Avoid potentially disastrous mistakes in your own practice by reviewing your redaction methods and Florida’s new procedural rules requiring removal of certain information.
Since October 1, 2011, Judicial Administration Rule 2.425 has limited the sensitive personal information which may be filed with the court. For example, with certain exceptions, a birth year (not date) is permitted whereas no portion of a bank account number may be included. Failure to comply with the rule could result in sanctions. Rule of Civil Procedure 1.280, Judicial Administration Rule 2.420, and other rule amendments work in conjunction with Rule 2.425 to limit the use of confidential and sensitive information obtained in discovery (federal court practitioners should review F.R.C.P. 5.2). The Florida Bar offers a free 90 minute CLE, “New Rule 2.420 Seminar,” at http://bit.ly/t21uqE).

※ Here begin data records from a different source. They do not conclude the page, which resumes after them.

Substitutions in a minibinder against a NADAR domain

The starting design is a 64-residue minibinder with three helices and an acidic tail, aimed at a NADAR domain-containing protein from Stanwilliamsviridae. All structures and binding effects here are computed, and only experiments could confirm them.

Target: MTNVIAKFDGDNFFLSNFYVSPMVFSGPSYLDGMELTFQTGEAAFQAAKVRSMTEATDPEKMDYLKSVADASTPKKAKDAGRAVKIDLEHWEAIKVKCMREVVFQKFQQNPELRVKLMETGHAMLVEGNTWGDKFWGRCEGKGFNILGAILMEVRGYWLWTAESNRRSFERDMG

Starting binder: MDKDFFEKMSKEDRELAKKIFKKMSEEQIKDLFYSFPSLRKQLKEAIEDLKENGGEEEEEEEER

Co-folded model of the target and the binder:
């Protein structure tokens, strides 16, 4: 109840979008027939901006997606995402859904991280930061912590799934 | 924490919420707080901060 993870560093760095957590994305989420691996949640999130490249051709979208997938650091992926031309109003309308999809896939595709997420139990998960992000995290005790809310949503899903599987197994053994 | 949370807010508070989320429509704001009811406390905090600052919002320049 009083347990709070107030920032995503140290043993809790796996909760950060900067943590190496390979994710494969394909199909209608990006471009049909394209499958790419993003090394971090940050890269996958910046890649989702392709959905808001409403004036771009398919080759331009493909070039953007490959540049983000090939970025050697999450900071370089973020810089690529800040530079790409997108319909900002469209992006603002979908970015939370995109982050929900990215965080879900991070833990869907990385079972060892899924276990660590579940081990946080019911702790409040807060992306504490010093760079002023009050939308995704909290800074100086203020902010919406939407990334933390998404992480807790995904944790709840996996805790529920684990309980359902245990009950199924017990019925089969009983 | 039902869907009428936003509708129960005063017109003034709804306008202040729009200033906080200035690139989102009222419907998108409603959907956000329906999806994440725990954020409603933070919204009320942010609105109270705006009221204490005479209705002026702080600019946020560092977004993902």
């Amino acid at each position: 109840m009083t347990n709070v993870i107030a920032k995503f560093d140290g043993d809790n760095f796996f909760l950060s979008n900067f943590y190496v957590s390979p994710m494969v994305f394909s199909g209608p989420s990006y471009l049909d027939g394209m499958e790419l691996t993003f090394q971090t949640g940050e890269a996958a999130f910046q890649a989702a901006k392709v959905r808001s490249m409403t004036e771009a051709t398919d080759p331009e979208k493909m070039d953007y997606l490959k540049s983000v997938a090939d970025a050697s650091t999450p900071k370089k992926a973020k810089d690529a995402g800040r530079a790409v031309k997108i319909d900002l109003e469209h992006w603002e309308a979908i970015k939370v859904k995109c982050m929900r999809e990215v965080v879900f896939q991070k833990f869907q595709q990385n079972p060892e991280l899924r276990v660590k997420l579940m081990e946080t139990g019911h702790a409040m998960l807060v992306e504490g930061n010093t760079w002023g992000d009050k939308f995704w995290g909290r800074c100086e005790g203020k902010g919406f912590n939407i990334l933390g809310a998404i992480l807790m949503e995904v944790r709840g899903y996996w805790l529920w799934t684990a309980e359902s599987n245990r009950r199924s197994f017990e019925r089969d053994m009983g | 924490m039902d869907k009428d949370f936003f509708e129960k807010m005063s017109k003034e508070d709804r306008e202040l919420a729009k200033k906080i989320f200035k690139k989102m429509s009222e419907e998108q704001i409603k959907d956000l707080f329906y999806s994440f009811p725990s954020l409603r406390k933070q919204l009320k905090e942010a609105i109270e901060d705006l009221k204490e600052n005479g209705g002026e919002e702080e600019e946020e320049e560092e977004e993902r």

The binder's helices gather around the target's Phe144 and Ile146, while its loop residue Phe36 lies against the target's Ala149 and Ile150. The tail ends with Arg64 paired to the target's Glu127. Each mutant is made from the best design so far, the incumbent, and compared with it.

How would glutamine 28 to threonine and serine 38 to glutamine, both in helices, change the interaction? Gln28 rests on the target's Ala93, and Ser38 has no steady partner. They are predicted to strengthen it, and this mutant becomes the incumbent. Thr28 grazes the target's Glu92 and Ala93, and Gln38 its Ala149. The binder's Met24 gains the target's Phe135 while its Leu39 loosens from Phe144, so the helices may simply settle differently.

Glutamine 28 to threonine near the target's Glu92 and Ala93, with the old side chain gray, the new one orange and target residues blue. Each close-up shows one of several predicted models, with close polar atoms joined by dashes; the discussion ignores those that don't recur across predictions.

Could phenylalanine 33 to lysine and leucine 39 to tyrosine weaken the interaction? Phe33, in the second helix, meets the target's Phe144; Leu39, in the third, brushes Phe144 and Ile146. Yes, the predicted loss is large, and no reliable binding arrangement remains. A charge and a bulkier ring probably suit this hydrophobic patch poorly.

Electronic case filing (“e-filing”) is standard in federal courts, increasing in the Seventeenth Circuit, and on the near horizon for Florida appellate courts. Information redacted from court filings must be able to withstand electronic scrutiny. In addition, a rule current being revised by the Rules of Judicial Administration Committee at the direction of the Florida Supreme Court will require most attorneys to serve documents, including discovery, by email when mandatory electronic filing is phased into the circuit courts.
Old-fashioned redaction of a paper document before scanning can be effective, so long as the covering is completely opaque. That said, covering information with ink or semi-translucent tape or paper can sometimes reveal critical information when scanned. Redaction of an electronic file can be easier, but care must be taken that the redaction is complete and final. Avoid these common pitfalls:
• DO NOT change the text’s font to white. DO NOT cover text with black highlighting or shapes. This will make it seem that the words have disappeared but cutting and pasting the text into a new document can retrieve them.
• DO NOT rely on your word-processing program alone because all programs retain hidden code (called “metadata”) that may include the history of revisions you have made. Even if you think you are not tracking your changes, information you have redacted may be retrievable.
• DO NOT rely on the edit tools in older versions of Adobe Acrobat to remove or cover over text because these edits can be removed to view the original information.
One effective redaction method is to replace confidential information in a word processing document with the phrase “text redacted” and then use your software to convert the document to PDF format. Only use this method if you are certain your PDF conversion will not include any metadata. Alternatively, you can print the document and scan it to a PDF file.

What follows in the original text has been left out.